- _EXERCISE DATA_:
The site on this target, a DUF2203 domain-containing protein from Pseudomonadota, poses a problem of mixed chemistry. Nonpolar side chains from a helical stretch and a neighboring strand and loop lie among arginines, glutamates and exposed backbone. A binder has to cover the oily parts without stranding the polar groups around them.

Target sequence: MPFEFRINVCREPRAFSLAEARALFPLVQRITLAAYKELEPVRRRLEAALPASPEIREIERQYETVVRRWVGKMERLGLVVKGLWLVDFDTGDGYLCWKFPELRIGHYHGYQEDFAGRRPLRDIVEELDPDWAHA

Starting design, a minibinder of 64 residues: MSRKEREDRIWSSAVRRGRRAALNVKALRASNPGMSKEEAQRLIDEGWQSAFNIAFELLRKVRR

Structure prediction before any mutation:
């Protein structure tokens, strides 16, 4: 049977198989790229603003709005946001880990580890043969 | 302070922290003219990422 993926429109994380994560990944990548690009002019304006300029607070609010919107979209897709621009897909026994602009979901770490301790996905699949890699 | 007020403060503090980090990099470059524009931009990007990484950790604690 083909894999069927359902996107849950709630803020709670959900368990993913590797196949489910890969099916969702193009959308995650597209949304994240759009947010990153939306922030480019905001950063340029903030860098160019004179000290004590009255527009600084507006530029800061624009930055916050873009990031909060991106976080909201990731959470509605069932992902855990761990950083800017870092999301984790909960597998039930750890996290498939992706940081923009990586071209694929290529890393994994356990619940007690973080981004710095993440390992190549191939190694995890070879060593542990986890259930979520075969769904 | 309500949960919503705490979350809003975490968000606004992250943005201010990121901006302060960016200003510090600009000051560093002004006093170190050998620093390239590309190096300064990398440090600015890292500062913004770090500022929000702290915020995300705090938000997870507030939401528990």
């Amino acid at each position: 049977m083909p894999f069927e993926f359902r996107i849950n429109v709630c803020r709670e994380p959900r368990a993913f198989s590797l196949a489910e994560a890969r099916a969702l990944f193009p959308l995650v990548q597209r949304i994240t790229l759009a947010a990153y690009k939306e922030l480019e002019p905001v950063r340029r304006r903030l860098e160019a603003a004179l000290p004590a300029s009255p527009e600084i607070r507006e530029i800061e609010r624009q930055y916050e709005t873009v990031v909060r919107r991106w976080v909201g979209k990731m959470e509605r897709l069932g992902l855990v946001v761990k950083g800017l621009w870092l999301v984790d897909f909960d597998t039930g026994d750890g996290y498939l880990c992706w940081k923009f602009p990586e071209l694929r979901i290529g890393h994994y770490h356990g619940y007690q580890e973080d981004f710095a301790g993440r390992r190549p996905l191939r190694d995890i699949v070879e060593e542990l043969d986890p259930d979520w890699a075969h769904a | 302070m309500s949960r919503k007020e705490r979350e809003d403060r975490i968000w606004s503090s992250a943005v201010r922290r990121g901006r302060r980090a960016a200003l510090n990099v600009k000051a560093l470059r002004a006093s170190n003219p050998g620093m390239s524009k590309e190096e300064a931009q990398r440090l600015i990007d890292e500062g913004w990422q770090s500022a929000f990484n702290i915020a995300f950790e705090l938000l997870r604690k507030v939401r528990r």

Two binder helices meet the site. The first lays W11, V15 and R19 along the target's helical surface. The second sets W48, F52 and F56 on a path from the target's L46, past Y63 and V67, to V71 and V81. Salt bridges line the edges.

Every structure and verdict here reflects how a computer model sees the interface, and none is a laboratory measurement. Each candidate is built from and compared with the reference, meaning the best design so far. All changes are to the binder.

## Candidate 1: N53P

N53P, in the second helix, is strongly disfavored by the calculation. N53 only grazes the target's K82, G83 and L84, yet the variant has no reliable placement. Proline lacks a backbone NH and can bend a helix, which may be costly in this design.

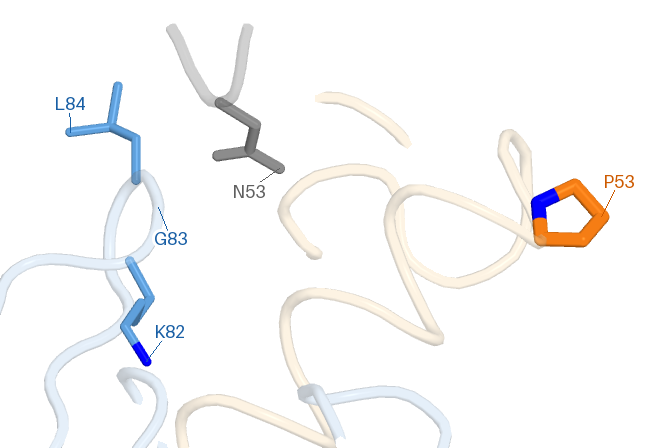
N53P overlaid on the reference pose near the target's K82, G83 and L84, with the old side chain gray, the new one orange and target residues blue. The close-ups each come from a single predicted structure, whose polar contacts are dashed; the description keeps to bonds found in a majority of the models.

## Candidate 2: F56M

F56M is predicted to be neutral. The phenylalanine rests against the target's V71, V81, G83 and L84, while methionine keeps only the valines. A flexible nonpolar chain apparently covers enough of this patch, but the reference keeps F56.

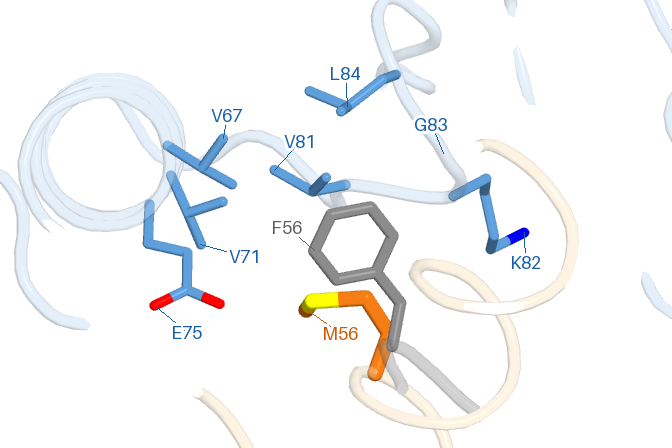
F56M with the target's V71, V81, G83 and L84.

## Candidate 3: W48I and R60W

- _TASK REQUIREMENTS_:
What is needed is an exact repetition of the lines from the first line of the records through the line containing "Structure prediction before", both ends included, and nothing more.

- _COMPLETED TASK_:
The site on this target, a DUF2203 domain-containing protein from Pseudomonadota, poses a problem of mixed chemistry. Nonpolar side chains from a helical stretch and a neighboring strand and loop lie among arginines, glutamates and exposed backbone. A binder has to cover the oily parts without stranding the polar groups around them.

Target sequence: MPFEFRINVCREPRAFSLAEARALFPLVQRITLAAYKELEPVRRRLEAALPASPEIREIERQYETVVRRWVGKMERLGLVVKGLWLVDFDTGDGYLCWKFPELRIGHYHGYQEDFAGRRPLRDIVEELDPDWAHA

Starting design, a minibinder of 64 residues: MSRKEREDRIWSSAVRRGRRAALNVKALRASNPGMSKEEAQRLIDEGWQSAFNIAFELLRKVRR

Structure prediction before any mutation:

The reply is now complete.